I wasn’t looking to argue, I was looking for technical feedback on #6.
Neal: In #6 you’re using a lot of terms that could be found in a probability textbook, but I still don’t see how they can add up to analysis.
Let’s take this out of the politically and emotionally charged area of sex and gender. Suppose that the NYT canvasses a city of 1.5 million for people who’ve eaten in a particular restaurant. 24 people come forward and talk about their experience in this restaurant. You learn that some of them have been to the restaurant multiple times. What do you think that you can say about the dining preferences of the rest of the folks who live in that city of 1.5 million (assume that the same percentage of these 1.5 million never go to any restaurant as the percentage of SV workers who aren’t in the tech industry)?
In addition to sample selection bias, model bias is also huge. Using comparable definitions of sexual harassment, is there also culture of sexually harassing men in Silicon Valley?
If you work in Silicon Valley, and a co-worker has ever worn a dress that you found sexually stimulating, call the NYT and complain about a culture of women sexually harassing men!
Training film for VCs: http://www.nbc.com/saturday-night-live/video/sexual-harassment/2751966?snl=1
@philg: I agree that my analysis won’t work in your hypothetical, but I’m not sure the hypothetical is analogous. How about this one:
A city is getting complaints from people being hit by bird crap at a very popular park. After placing an ad in the newspaper, 24 people who have been hit in the park respond and provide the total time they have spent in the park and the number of times they have been splatted. Clearly, these data do not enable us to estimate the risk (per unit time) of being hit by bird crap for park visitors. We have no way of knowing if these respondents are representative of the visitors. My claim is that we can use these data to compute an upper bound for the risk to park visitors, and furthermore, that this computed upper bound will be much lower than the sampled risk (sum[splats] / sum[minutes in park]) for the 24x(splats=1) case.
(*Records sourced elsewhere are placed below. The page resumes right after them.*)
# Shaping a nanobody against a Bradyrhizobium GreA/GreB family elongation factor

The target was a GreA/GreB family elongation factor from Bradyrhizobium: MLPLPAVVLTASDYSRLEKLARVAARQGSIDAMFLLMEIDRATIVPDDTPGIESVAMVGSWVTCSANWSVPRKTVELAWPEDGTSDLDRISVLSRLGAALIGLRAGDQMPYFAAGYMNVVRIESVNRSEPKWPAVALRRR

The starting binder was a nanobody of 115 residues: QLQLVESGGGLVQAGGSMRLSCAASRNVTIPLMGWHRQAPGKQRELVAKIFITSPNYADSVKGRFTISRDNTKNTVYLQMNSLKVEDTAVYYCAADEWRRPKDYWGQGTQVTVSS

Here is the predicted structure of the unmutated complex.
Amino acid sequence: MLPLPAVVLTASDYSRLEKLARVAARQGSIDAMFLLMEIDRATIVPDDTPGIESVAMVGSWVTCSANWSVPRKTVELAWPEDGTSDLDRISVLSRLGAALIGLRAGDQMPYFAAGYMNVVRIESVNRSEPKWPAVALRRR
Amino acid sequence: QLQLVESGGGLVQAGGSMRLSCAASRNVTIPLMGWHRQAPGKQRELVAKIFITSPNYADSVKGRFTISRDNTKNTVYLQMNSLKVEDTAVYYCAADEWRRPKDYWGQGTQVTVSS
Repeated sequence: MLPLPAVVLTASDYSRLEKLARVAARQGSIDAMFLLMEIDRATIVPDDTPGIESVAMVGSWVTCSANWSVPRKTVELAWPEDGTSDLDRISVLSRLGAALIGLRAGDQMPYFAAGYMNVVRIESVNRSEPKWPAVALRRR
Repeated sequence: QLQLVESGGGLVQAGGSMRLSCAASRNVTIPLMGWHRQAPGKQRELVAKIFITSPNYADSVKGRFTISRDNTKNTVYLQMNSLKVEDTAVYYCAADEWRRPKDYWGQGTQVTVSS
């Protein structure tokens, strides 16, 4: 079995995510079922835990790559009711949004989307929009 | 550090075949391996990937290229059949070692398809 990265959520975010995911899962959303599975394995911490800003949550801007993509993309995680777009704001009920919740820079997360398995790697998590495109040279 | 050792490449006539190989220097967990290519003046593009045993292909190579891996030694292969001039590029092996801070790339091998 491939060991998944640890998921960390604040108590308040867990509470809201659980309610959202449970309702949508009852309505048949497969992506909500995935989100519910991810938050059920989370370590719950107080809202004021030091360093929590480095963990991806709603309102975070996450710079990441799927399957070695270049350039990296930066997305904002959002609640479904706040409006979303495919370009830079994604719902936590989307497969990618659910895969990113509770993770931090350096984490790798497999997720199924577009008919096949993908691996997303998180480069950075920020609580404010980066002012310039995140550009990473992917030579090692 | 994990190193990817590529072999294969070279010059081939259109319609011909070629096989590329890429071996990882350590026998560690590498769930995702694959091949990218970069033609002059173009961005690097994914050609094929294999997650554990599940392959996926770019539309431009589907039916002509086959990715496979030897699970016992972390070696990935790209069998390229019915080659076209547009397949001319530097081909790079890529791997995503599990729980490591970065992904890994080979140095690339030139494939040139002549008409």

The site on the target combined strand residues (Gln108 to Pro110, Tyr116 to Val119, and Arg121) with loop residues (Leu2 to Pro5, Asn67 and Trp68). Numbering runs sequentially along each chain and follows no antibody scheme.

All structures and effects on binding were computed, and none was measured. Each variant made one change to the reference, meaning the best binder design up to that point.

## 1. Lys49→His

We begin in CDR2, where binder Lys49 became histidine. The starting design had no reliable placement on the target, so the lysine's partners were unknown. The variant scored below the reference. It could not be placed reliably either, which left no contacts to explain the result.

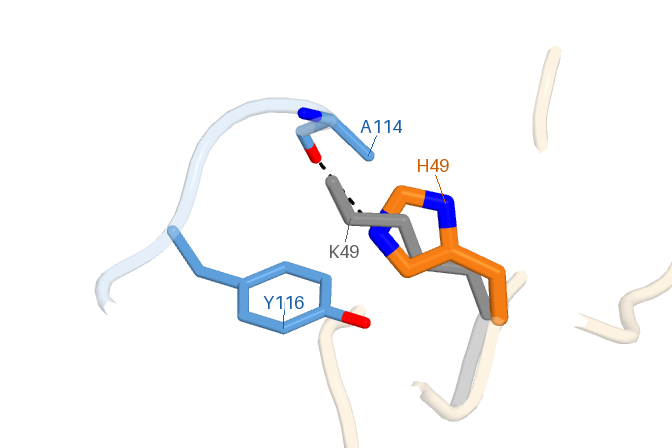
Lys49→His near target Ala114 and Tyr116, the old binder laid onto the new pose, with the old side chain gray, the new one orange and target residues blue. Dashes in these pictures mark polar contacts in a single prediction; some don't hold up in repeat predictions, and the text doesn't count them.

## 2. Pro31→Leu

Neal: I think I understand your point now. Even though the 24 anecdotes are a ridiculously small sample size for drawing conclusions regarding a large industry, we could still get some information out of the providers of those anecdotes. For example, if Susan Wu, whom the Times quotes as complaining about having her face touched, had interacted with 10 VCs and one touched her face that is a little different than if she’d interacted with 1,000 VCs and one touched her face. (If the latter, though, I’m not going to hold my breath for the NY Times running a story headlined “We estimate that no more than 0.1% of VCs are face-touchers.”)
Here’s a better formulation: If I ask people to contact me if they love Michael Bolton as much as I do, and 24 people from Silicon Valley respond that they enjoyed listening to “When a Man Loves a Woman” while relaxing with VC friends, will you be convinced that part of the Silicon Valley “culture” is being a huge Michael Bolton fan?
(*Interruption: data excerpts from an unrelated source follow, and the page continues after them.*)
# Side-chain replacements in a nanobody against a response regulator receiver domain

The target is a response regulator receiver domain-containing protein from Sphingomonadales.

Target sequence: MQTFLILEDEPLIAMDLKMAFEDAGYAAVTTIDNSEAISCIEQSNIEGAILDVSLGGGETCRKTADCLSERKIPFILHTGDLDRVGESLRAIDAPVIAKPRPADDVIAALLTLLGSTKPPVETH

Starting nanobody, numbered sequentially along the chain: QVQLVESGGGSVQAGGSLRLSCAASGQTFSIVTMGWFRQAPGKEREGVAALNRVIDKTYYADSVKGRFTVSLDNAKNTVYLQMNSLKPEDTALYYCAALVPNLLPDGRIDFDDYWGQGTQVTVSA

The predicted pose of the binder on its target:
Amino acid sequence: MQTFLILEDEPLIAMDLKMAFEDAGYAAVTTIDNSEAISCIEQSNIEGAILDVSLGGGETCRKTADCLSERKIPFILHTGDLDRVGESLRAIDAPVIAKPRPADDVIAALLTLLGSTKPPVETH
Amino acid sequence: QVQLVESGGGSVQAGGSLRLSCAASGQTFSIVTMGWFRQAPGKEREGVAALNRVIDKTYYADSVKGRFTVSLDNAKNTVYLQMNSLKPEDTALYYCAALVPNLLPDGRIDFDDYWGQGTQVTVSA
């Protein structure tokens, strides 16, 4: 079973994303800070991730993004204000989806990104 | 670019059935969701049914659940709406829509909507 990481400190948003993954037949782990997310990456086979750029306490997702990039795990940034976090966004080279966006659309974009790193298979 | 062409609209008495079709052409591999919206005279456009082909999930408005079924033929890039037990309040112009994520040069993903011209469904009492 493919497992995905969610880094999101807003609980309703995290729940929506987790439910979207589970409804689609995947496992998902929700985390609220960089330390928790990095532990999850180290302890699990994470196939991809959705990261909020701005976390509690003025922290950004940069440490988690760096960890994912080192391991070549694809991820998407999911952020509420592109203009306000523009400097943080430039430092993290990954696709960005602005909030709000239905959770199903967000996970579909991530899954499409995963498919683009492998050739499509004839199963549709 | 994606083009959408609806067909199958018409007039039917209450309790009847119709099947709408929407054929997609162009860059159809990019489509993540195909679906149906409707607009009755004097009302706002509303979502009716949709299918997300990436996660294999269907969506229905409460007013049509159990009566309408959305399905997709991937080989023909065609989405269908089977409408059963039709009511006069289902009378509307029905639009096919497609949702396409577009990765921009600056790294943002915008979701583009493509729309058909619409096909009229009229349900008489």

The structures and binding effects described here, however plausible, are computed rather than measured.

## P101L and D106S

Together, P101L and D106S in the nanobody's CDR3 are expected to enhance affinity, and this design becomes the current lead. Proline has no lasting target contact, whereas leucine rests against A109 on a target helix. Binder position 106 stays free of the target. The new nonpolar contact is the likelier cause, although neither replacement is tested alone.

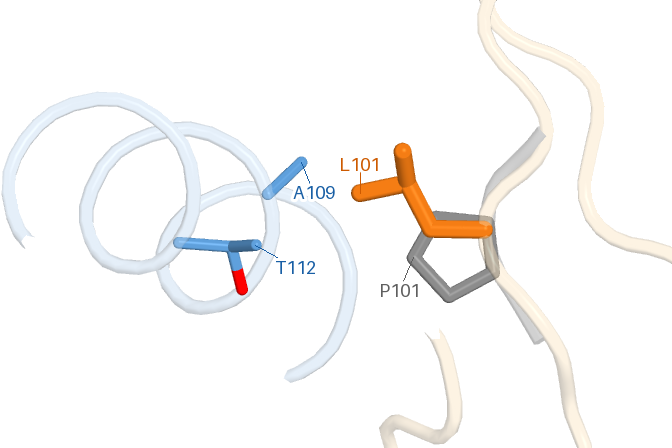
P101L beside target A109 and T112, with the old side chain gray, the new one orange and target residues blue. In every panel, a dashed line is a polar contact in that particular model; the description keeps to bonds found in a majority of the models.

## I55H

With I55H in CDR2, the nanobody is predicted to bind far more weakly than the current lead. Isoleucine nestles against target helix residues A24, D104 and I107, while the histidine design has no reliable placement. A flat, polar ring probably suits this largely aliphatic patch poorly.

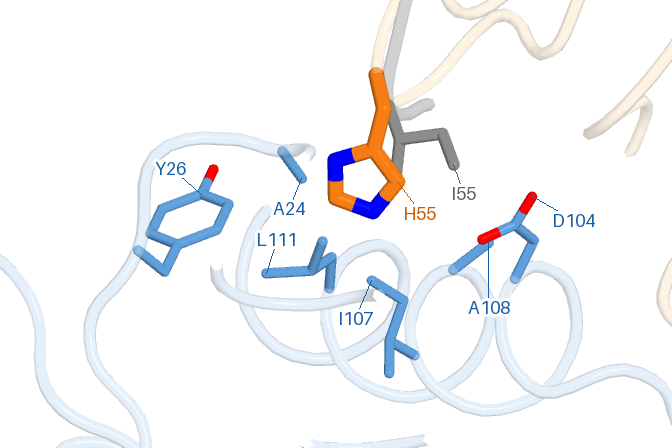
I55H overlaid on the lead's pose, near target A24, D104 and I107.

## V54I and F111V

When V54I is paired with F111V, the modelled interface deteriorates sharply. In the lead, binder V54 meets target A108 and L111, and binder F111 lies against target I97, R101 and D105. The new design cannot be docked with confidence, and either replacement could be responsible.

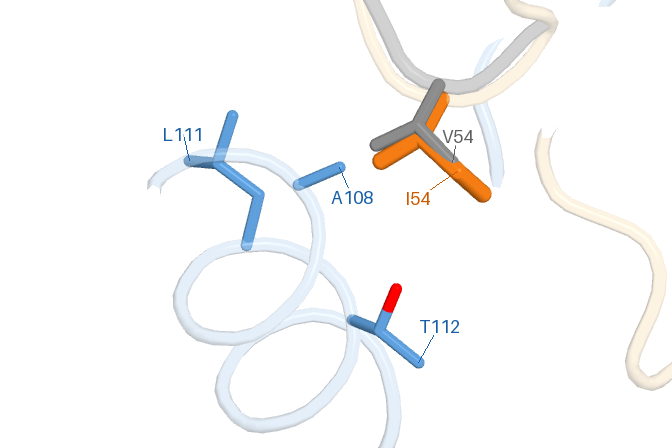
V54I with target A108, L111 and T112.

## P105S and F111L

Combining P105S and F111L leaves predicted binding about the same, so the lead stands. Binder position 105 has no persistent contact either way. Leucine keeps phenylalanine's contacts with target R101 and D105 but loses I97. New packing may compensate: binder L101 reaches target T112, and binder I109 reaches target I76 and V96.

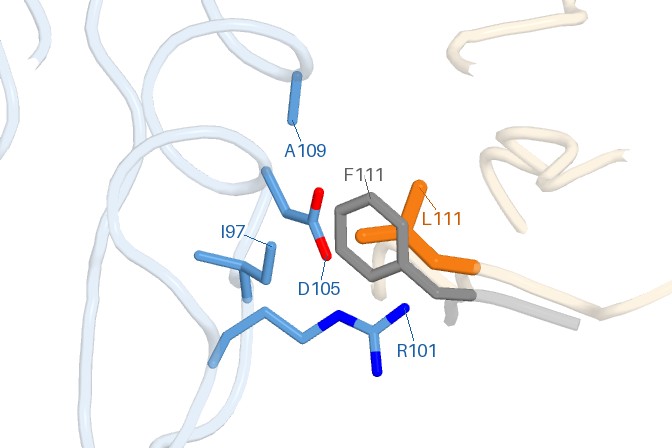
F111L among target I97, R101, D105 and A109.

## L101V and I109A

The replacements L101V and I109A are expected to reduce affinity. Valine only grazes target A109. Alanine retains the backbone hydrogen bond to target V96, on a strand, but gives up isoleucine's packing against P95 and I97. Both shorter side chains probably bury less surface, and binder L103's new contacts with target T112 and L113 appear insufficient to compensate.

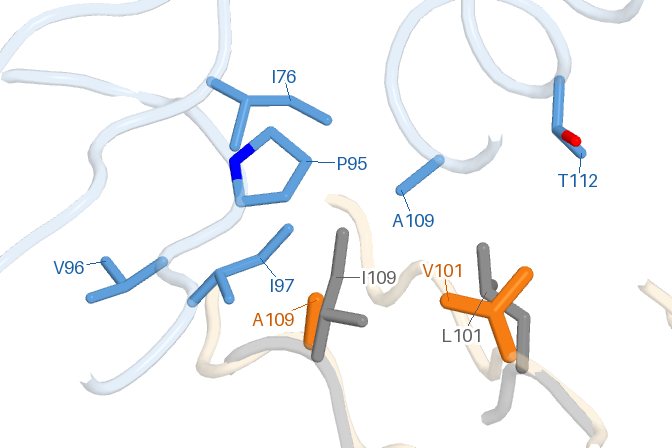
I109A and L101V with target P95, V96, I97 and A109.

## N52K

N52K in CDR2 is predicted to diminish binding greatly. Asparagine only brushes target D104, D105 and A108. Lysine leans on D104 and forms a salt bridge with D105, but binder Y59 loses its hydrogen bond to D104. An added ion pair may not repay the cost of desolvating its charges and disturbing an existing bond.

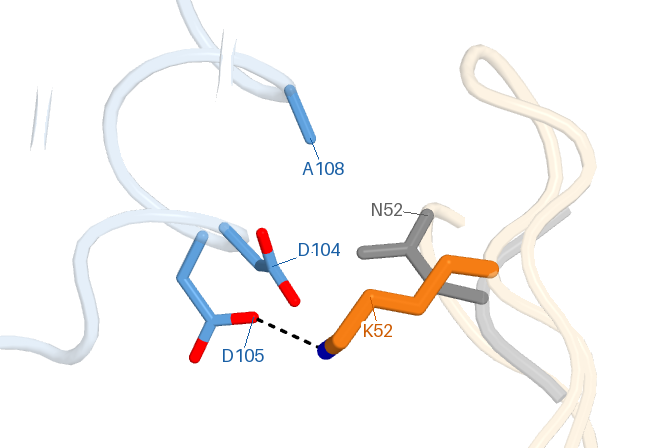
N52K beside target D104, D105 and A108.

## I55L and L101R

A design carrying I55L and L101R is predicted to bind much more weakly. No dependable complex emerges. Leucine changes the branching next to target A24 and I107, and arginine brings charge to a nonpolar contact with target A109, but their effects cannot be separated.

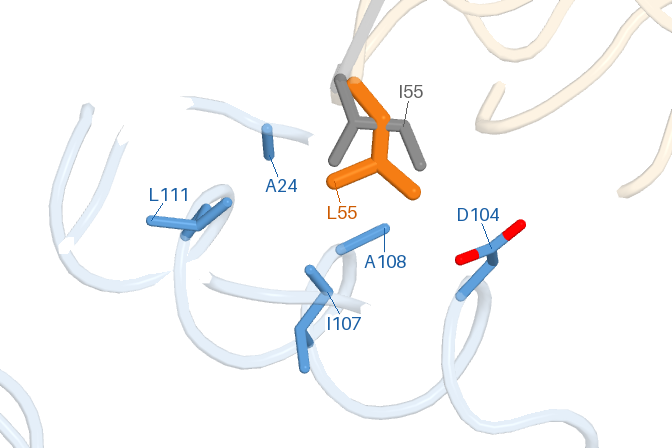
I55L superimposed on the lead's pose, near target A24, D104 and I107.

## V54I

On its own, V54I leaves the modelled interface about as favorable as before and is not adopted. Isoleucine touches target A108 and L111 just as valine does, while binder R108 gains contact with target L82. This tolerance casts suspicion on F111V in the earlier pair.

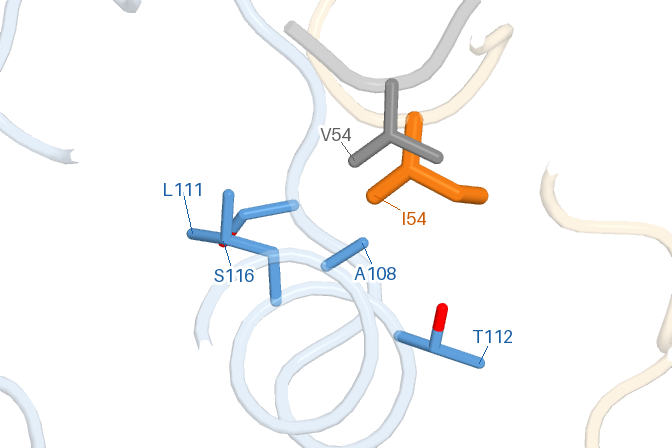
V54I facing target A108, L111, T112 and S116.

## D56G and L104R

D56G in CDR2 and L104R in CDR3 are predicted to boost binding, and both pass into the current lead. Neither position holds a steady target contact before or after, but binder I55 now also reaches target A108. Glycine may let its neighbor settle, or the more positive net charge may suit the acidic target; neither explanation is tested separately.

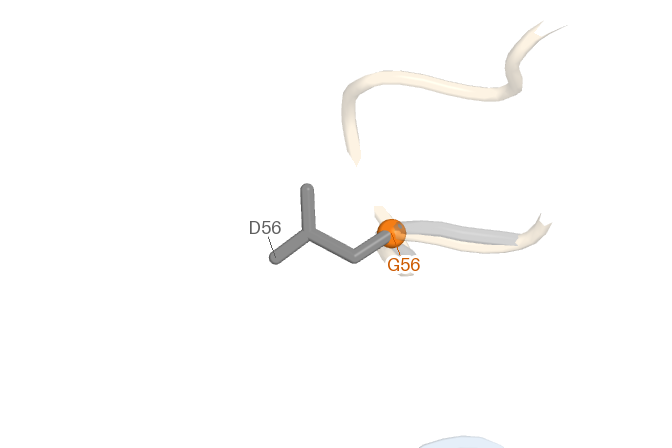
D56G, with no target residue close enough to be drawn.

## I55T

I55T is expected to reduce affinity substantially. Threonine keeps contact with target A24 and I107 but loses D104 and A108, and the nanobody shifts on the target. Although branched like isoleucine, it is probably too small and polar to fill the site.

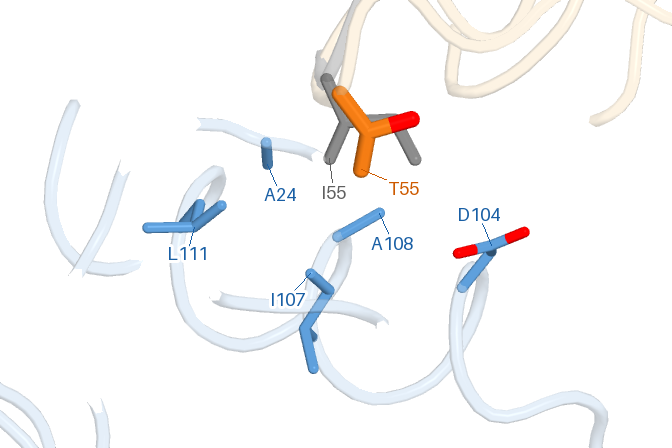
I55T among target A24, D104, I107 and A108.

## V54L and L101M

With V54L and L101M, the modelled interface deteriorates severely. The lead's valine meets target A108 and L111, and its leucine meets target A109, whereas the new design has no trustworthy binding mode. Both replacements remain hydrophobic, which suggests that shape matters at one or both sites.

Yes, my point was that there is nothing inherently wrong with anecdotal evidence or even non-randomly sampled data provided the analysis used and conclusions drawn take the limitations of the sampling method into account. Often, this kind of flawed data is all that is available but some creative analysis (done carefully) can still unlock genuine insights. I completely agree that samples collected by seeking sample points with a particular characteristic cannot be used to infer the frequency of that characteristic in the population.